水乔幽的目光从波动的茶水上抬起,“挺顺利的。”
楚默离轻轻一笑,“怎么会去西山观看热闹?”
水乔幽看见了他那淡得仿佛不存在的笑容,实话道:“兄长吩咐的。”
楚默离端起茶杯,却没有喝,看着茶道:“神像中的机巧,破解的关键真的在那颗金珠?”
他语气平缓,就像平常与她闲话家常。
水乔幽看了他一眼,也如以往一样回他,“不是。破解机巧的是那枚洛家家主的印鉴。”
楚默离闻言,脸上没有意外,手指点着杯壁, “原来如此。”
水乔幽听着他辨不出喜怒的语气,不动如山,言语清晰道:“我从来没有说过那尊神像里没有宝物。”
楚默离回想起他们曾经谈论这件事时,她所说话语。
她确实没有说过这句话。
她只是同他讲宝物在洛家那位先祖的墓地,也未表示过那枚印鉴与那尊神像没有关系。
“确实。”
水乔幽扫过他的手,静静地喝着自己的茶。
沉默一息后,楚默离又道了一句,“当时的我,确实也没有想过会有今日这种事。”
水乔幽神色不变。
楚默离手指有一下没一下地又在茶杯上点了三下,目光直视她,“你想通过今日的事情替我验证,曾经我们辩论之时,我就是错的。”
水乔幽没有躲避他的目光,也未否认。
楚默离嘴角出现一抹讽笑,探究地看着她,“阿乔……”
他喊了她一声,又停了话语。
他就那样看着她,仿佛想穿透她的身体,去看她的心。
水乔幽从容坐着,并不在意他的目光。
夕阳的最后一丝余辉落在了她的脸上,衬得她以往的“呆滞”仿佛变成了了冷漠。
两人都安静下来,就这样沉默地坐着,直到那抹夕阳的光晕完全消失,楚默离才再次出声。
“你既然如此不信任我,那就不担心你的所作所为会惹怒我,我真的成为了你说的那种人,从而致使袁松甚至整个袁府受到你的连累?”

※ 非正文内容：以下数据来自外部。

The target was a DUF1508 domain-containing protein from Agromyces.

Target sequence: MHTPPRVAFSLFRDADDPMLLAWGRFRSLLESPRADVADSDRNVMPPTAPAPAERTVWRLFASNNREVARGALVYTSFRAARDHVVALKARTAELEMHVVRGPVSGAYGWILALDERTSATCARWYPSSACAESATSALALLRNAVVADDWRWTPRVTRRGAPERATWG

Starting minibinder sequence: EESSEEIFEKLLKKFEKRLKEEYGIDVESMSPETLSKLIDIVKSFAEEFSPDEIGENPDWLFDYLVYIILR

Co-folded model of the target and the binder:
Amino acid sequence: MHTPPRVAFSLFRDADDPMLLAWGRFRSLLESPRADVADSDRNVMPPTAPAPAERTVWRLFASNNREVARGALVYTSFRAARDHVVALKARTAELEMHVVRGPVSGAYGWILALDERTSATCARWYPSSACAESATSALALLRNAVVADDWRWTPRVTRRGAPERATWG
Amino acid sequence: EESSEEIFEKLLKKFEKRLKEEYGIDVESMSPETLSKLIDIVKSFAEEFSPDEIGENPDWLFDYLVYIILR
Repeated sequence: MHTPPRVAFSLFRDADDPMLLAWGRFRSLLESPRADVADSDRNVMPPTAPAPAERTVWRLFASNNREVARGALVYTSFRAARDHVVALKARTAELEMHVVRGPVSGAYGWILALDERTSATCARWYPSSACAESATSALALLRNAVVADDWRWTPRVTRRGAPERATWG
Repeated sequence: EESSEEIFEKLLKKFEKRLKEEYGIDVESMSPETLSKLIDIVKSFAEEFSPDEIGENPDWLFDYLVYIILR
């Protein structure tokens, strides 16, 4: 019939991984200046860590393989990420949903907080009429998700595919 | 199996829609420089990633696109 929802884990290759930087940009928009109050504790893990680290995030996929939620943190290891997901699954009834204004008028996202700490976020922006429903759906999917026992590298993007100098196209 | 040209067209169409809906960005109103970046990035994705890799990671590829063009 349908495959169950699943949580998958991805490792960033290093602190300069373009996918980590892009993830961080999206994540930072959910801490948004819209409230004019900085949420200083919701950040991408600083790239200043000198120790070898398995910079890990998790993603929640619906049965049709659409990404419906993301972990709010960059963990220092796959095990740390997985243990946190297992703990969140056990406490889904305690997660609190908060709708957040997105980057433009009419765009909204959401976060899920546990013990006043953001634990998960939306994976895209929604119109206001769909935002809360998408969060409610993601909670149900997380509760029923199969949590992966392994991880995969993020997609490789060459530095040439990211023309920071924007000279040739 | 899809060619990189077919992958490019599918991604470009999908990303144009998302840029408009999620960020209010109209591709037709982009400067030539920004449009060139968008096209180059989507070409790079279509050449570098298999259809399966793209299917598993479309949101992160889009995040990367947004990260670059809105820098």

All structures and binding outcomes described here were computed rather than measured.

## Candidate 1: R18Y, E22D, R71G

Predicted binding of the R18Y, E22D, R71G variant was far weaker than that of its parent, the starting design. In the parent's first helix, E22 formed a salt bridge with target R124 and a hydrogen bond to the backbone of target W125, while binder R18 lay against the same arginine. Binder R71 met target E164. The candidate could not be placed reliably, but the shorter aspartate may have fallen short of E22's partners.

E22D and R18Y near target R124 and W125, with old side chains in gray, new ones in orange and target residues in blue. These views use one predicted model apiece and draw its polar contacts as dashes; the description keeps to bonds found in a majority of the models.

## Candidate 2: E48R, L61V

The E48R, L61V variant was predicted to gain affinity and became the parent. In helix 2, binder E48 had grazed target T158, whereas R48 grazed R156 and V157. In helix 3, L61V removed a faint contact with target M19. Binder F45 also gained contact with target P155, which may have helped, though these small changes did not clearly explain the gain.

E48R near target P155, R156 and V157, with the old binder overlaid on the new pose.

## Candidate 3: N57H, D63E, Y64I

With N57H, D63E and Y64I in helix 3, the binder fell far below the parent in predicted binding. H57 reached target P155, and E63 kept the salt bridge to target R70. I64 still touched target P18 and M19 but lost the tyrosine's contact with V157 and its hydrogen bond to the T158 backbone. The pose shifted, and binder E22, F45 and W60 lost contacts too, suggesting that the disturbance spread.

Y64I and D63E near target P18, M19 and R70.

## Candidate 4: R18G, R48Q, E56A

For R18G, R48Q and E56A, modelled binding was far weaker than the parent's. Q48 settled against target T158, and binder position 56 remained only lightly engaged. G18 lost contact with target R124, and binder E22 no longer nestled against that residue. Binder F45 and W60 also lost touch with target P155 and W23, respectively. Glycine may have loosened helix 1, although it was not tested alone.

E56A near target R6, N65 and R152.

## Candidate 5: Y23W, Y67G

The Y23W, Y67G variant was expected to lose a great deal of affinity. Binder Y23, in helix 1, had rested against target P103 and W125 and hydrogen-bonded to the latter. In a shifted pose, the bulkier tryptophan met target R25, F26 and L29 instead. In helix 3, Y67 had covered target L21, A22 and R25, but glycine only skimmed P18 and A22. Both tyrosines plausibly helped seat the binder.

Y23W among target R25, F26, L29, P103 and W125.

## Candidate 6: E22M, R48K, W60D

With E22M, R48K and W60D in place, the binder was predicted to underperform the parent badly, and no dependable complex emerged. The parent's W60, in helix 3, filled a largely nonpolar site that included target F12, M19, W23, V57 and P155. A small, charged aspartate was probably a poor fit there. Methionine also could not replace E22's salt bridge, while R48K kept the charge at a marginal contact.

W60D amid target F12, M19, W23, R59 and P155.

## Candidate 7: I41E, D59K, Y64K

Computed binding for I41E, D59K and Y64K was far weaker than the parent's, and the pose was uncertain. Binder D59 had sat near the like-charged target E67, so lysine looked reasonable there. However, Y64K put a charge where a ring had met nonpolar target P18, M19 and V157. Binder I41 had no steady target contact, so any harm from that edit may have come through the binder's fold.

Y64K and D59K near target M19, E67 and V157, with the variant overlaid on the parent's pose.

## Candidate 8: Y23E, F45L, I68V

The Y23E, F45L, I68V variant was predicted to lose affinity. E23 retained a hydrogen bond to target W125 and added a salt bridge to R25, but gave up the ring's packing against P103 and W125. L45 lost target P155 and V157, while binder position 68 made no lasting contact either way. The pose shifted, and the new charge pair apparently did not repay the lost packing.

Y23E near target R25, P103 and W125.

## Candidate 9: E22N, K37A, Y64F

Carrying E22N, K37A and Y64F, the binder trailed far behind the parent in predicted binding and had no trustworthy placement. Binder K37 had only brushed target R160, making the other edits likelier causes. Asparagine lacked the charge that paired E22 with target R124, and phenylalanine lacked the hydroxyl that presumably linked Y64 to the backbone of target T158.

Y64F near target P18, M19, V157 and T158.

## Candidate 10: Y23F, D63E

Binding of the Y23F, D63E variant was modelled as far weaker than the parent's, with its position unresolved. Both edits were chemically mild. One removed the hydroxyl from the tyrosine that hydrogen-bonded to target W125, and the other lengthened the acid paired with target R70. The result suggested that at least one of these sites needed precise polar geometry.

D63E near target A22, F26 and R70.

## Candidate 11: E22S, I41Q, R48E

楚默离的声音依旧没有变过,他的语气仿佛是在与她讨论,刚才那顿饭,她中意哪个菜一样随意。
水乔幽摩挲着手里的茶杯,没有担忧,声色同样平稳,“你不会的。”
楚默离似笑非笑地看着她,平声道:“你用行动告诉我,我走的这条路上,我不该相信任何一个人,你凭何认为我不会?”

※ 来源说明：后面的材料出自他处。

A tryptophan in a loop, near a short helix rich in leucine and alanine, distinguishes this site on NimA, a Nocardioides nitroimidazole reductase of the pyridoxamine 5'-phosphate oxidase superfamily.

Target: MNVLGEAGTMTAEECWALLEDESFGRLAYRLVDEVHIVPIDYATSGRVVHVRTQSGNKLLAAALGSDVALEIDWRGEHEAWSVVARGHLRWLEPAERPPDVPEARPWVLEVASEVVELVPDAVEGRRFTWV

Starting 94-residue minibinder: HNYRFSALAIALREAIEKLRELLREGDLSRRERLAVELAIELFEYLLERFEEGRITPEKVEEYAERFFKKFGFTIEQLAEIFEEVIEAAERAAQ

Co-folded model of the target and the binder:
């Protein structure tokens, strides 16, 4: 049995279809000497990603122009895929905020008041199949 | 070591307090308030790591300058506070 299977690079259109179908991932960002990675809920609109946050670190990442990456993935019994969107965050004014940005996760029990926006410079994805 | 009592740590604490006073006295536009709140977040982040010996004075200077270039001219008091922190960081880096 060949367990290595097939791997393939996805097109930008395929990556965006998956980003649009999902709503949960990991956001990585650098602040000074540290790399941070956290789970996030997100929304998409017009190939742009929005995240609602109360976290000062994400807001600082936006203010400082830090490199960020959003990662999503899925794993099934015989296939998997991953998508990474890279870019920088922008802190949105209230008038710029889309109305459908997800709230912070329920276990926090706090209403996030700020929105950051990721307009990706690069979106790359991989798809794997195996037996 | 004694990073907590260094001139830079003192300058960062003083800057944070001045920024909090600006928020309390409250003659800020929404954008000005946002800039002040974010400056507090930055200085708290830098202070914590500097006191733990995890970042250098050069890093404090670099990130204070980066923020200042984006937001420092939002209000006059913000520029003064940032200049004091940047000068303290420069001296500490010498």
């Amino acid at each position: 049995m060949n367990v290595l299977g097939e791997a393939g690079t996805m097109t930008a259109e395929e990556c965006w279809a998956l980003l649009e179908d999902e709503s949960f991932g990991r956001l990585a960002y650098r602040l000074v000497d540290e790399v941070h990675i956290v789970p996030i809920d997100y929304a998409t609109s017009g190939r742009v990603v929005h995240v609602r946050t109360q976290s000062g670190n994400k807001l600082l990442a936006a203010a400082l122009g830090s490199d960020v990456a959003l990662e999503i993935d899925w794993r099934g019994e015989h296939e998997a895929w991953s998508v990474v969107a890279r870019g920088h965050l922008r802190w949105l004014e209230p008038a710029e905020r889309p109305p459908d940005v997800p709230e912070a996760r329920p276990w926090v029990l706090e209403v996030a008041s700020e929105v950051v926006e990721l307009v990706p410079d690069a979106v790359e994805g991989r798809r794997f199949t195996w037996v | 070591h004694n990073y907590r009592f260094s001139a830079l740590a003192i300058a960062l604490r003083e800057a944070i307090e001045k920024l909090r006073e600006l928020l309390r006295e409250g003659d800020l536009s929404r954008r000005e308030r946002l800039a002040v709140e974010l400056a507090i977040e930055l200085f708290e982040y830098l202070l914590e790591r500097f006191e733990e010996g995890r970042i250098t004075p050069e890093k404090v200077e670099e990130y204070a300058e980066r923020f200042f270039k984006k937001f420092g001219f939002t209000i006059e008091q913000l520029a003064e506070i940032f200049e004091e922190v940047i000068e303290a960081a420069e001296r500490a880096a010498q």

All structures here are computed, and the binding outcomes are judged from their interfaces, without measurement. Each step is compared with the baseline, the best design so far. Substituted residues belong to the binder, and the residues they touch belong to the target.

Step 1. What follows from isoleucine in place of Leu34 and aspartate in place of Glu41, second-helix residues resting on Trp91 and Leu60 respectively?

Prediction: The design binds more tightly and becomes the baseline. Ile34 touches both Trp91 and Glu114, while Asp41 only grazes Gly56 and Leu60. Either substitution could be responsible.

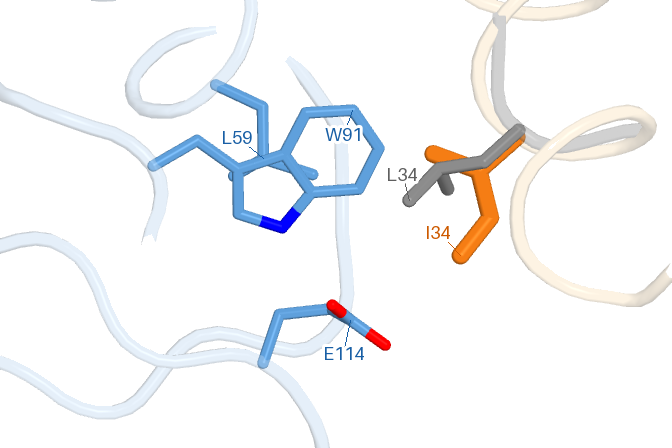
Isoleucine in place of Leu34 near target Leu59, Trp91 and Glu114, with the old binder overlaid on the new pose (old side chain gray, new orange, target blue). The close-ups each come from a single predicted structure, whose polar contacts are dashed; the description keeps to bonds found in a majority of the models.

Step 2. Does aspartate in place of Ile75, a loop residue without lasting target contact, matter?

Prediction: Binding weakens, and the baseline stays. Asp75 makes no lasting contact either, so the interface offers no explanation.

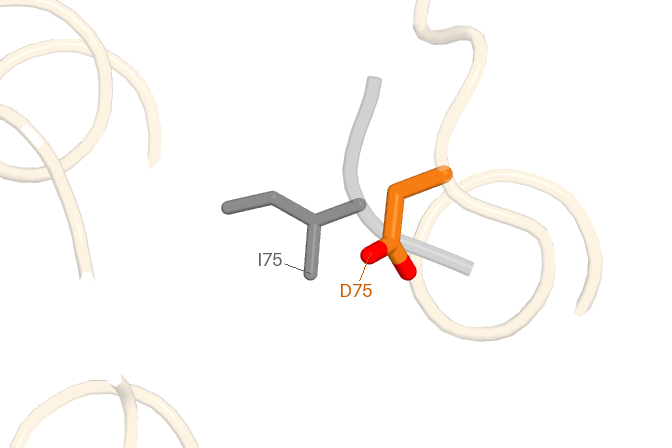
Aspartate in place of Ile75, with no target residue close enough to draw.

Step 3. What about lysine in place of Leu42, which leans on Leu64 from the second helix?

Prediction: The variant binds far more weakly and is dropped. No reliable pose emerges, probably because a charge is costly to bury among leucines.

水乔幽手上动作停住,睫毛微微往上,慢声道:“公子忘了,我来自安王府。”
楚默离听着她的称呼,对上她毫不在意的眼神,似乎知道了她下一句要说的话。
半息过后,水乔幽果真道出了他心中所想。
“我的户籍,还是你帮我办妥的。”
她这话一落,楼下的喧闹在快速消失,两人面色均未有变化,雅间里却变得落针可闻。
良久,楚默离想笑,笑容却是无声的。
他缓声捋道:“原来,当初你就想到了今日。你不反对我将你的户籍落在袁府,就是为了今日掣肘我。”
水乔幽没有否认。
楚默离低头看着茶水,神情暂时被挡住。
水乔幽仍旧把玩着手里的茶杯,没去探究他的神情与想法。
楚默离重新抬头,面上已无笑容,却也无怒气,声音如旧,“阿乔,你应该在朝堂操弄风云,小小的袁府,着实配不上你。”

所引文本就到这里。